After taking a leave for five years and resigning from the present state committee membership from the party, Nettooran starts contract works business. Through his tireless work and dedication he becomes a wealthy businessman.

Meanwhile, D.K. and Sethulakshmi who are still ministers have a conflict in their family life. The illicit relationship that D.K. had with Stella is exposed to Sethulakshmi and she protests. The film ends with D.K.'s death, and Nettooran saluting his grave.

== Cast ==
- Mohanlal as Nettoor Stephen (Nettooran): Mohanlal plays the title character of Nettooran, a Communist Party activist turned wealthy industrialist. Nettooran marries Annakkutti, who is the only daughter Medayil Ittichan, an elite Christian landlord.
- Murali as D.K. Antony: Murali portrays Sakhavu (Comrade) D.K. Antony, Nettooran's close friend and confidante, who is the son of a lawyer, but becomes a Communist Party activist alongside Nettooran and Sethulakshmi. He later becomes the industries minister in the state legislative assembly, in the first elected Communist government. He is married to Sethulakshmi, but has a child in his one-night relationship with Stella. Mammootty was initially considered for the role.
- Geetha as Sethulakshmi: Geetha plays Sakhavu Sethulakshmi, an early day party activist, who, along with Nettooran and D.K, formed the most powerful trinity among party activists. She falls in love with and marries D.K., and later becomes the Home Minister of the State.
- Urvashi as Annakkutty: Annakkutty is Nettooran's wife. She elopes with Nettooran from her well off family against their wish.
- Rekha as Stella: Stella is tragic character, who has an illegitimate child from her brief relationship with Sakhavu D.K.
- Madhu as Medayil Ittichan: Veteran actor Madhu portrays Ittichan, a rich landlord, under whom Nettooran was employed, running his press. Ittichan disowns his daughter Annakkutty, evidently not wholeheartedly, when she elopes with Nettooran.
- Jagathy Sreekumar as Unnithan: Unnithan is a trusty assistant to Nettooran, and was a Party activist along with Nettooran and D.K. in the early days.
- Nedumudi Venu as Father Felix: Father Felix is the priest in charge of the congregation to which the Medayil family belongs to.
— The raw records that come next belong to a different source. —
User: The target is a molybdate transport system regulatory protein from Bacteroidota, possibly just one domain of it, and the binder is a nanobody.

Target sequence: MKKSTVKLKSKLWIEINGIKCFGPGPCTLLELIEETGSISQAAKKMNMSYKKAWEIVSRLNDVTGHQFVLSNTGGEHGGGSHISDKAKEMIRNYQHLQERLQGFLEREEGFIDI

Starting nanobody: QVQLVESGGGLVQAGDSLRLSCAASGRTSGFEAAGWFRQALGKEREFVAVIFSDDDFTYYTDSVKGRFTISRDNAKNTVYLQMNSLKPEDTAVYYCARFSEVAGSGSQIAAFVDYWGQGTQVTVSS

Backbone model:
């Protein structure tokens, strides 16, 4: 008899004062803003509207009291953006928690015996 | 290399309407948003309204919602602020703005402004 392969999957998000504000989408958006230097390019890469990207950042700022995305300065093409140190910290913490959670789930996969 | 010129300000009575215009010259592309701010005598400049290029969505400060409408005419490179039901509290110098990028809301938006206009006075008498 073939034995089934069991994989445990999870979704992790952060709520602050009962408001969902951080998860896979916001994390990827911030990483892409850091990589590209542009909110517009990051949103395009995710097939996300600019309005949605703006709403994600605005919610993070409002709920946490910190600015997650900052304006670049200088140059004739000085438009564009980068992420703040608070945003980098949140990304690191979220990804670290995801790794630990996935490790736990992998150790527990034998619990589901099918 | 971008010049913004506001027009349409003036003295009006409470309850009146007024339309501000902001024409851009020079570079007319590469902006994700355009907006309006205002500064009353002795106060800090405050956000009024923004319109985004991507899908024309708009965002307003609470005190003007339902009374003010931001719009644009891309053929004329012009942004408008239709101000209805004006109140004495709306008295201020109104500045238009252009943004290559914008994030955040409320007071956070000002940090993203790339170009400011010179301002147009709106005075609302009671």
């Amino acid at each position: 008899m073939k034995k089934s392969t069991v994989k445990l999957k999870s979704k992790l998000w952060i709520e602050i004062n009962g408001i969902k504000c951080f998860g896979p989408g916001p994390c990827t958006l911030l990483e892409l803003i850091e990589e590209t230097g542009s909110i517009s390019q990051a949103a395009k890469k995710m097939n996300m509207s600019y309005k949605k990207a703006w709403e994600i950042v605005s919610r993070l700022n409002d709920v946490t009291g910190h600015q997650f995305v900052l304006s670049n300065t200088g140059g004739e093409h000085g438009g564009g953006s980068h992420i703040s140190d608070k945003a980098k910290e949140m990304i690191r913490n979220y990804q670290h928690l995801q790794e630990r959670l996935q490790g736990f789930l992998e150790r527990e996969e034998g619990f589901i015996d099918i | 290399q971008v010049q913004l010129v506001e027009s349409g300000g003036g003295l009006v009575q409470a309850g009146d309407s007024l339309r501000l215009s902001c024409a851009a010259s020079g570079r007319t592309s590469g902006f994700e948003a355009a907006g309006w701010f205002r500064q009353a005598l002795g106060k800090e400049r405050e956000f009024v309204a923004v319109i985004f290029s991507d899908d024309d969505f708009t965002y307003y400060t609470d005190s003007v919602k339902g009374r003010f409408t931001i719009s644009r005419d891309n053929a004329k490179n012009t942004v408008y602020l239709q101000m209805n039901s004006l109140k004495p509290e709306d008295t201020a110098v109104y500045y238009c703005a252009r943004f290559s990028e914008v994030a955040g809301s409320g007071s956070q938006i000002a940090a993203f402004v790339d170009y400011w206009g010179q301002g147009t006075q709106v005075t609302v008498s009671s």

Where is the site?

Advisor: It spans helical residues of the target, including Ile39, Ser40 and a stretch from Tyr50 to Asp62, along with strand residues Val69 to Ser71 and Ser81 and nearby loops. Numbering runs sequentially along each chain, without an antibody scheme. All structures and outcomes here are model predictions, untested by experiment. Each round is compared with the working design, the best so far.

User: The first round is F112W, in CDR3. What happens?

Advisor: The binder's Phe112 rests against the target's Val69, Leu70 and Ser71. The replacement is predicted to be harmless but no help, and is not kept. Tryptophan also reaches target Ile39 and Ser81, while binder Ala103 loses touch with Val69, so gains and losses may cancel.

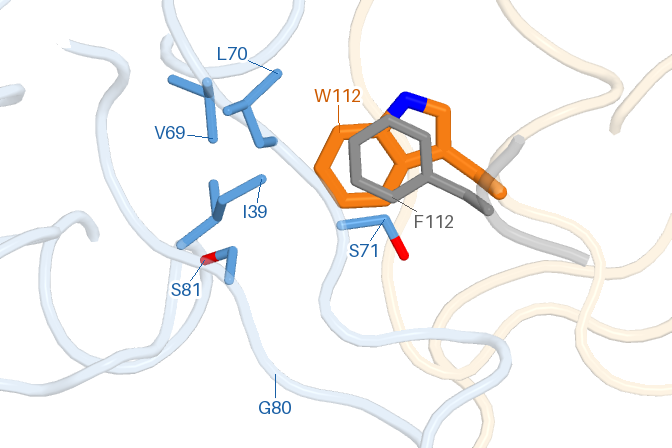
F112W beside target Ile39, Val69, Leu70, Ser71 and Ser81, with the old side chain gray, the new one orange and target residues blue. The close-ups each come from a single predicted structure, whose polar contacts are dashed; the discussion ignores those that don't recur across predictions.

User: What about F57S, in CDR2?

He marries Annakkutty and Nettooran, ignoring protests from his flock.
- Karamana Janardanan Nair as Janardanan Potty: Potty is a senior Party leader, who goes on to become the Chief Minister of the first Communist government of Kerala.
- Lalu Alex as Medayil Avaran Kutty: Avaran Kutty is Annakkutty's short tempered older brother, who despises Nettooran, whose relationship with his sister he opposed vehemently.
- Janardhanan as Kannan Muthalali: Kannan Muthalali is a shrewd businessman who pretends to be a well-wisher of the Party, expecting business returns.
- Vineeth as Medayil Josekutty
- Vijayaraghavan as Medayil Kariyakutty
- Thikkurissy Sukumaran Nair as Thirumulpad
- Zainuddin as Ayyappan Thampi
- Ashokan as Madhavan, a minor antagonist who dislikes Nettooran
- K. P. A. C. Sunny
- Sukumari as Chettathi
- Kuthiravattam Pappu as Noor
- Rajan P. Dev as Idiyan Karthavu
- Nimmi Paul

== Music ==
The film's score was composed by C. Rajamani while the 4 songs featured in the film were composed by Raveendran with Lyrics by O. N. V. Kurup.

| # | Title | Singer(s) |
|---|---|---|
| 1 | "Aadi Druthapada Thaalam" | K. J. Yesudas |
| 2 | "Aaro Porunnen Koode" | M. G. Sreekumar, Sujatha Mohan, Raveendran |
| 3 | "Lalsalam" | K. J. Yesudas |
| 4 | "Saandramaam Mounathin" | K. J. Yesudas |

==Prequel==
Rakthasakshikal Sindabad (1998) is a prequel to this film.